For better or worse, our environments shape every aspect of our lives, including the food we eat. In a new study, researchers from ASU and Rutgers University found that children who live in an environment with a higher prevalence of unhealthy food sources, such as convenience stores, are more likely to gain weight over time.
The paper, Evidence That Changes in Community Food Environments Lead to Changes in Children’s Weight: Results from a Longitudinal Prospective Cohort Study, was published Dec. 10 in the Journal of the Academy of Nutrition and Dietetics. The abstract follows.
Strategies to improve the community food environment have been recommended for addressing childhood obesity, but evidence substantiating their effectiveness is limited.
Our aim was to examine the impact of changes in availability of key features of the community food environment, such as supermarkets, small grocery stores, convenience stores, upgraded convenience stores, pharmacies, and limited service restaurants, on changes in children’s body mass index z scores (zBMIs).
We conducted a longitudinal cohort study.
Two cohorts of 3- to 15-year-old children living in 4 low-income New Jersey cities were followed during 2- to 5-year periods from 2009 through 2017. Data on weight status were collected at 2 time points (T1 and T2) from each cohort; data on food outlets in the 4 cities and within a 1-mile buffer around each city were collected multiple times between T1 and T2.
Main outcome measures
We measured change in children’s zBMIs between T1 and T2.

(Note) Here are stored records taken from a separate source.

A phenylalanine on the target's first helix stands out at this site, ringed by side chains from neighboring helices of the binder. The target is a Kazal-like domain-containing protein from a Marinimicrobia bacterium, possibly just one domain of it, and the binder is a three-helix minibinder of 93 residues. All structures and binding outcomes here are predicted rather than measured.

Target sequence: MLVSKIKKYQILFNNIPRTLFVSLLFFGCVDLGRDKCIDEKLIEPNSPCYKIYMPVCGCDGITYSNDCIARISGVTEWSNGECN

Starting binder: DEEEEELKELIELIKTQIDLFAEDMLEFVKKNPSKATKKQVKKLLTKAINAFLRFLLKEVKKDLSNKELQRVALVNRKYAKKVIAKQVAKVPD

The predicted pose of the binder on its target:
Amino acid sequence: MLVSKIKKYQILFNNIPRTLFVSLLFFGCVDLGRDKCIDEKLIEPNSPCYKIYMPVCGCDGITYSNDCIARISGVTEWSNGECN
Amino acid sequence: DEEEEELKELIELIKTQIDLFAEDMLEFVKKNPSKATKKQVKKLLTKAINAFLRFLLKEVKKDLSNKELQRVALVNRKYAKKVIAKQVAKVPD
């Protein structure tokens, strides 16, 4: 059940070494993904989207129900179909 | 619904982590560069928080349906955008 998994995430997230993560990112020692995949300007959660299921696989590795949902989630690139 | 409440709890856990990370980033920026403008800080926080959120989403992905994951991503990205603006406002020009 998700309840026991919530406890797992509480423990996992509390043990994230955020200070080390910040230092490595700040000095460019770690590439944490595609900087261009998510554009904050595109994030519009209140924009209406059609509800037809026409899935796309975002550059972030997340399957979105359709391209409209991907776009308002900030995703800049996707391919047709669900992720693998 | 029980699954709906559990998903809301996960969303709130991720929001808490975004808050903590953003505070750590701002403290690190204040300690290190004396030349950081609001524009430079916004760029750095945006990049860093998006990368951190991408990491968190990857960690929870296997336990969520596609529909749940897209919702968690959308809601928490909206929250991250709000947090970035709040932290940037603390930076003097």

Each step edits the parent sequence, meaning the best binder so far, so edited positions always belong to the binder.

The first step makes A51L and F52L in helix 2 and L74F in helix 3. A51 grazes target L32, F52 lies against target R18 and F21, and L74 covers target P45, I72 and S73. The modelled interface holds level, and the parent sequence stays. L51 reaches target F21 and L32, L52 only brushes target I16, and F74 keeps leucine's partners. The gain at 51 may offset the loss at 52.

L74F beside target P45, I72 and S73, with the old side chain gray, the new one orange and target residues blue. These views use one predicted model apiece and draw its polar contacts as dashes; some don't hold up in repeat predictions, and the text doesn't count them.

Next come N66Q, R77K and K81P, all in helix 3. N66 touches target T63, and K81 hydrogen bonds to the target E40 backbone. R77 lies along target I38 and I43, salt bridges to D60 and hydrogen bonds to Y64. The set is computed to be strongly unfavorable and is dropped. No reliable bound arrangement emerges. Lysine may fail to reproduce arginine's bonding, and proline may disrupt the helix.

Changes in the food environment were conceptualized as exposure to changes in counts of food outlets across varying proximities (0.25 mile, 0.5 mile, and 1.0 mile) around a child’s home, over different lengths of time a child was exposed to these changes before T2 (12 months, 18 months, and 24 months). Multivariate models examined patterns in relationships between changes in zBMI and changes in the food environment.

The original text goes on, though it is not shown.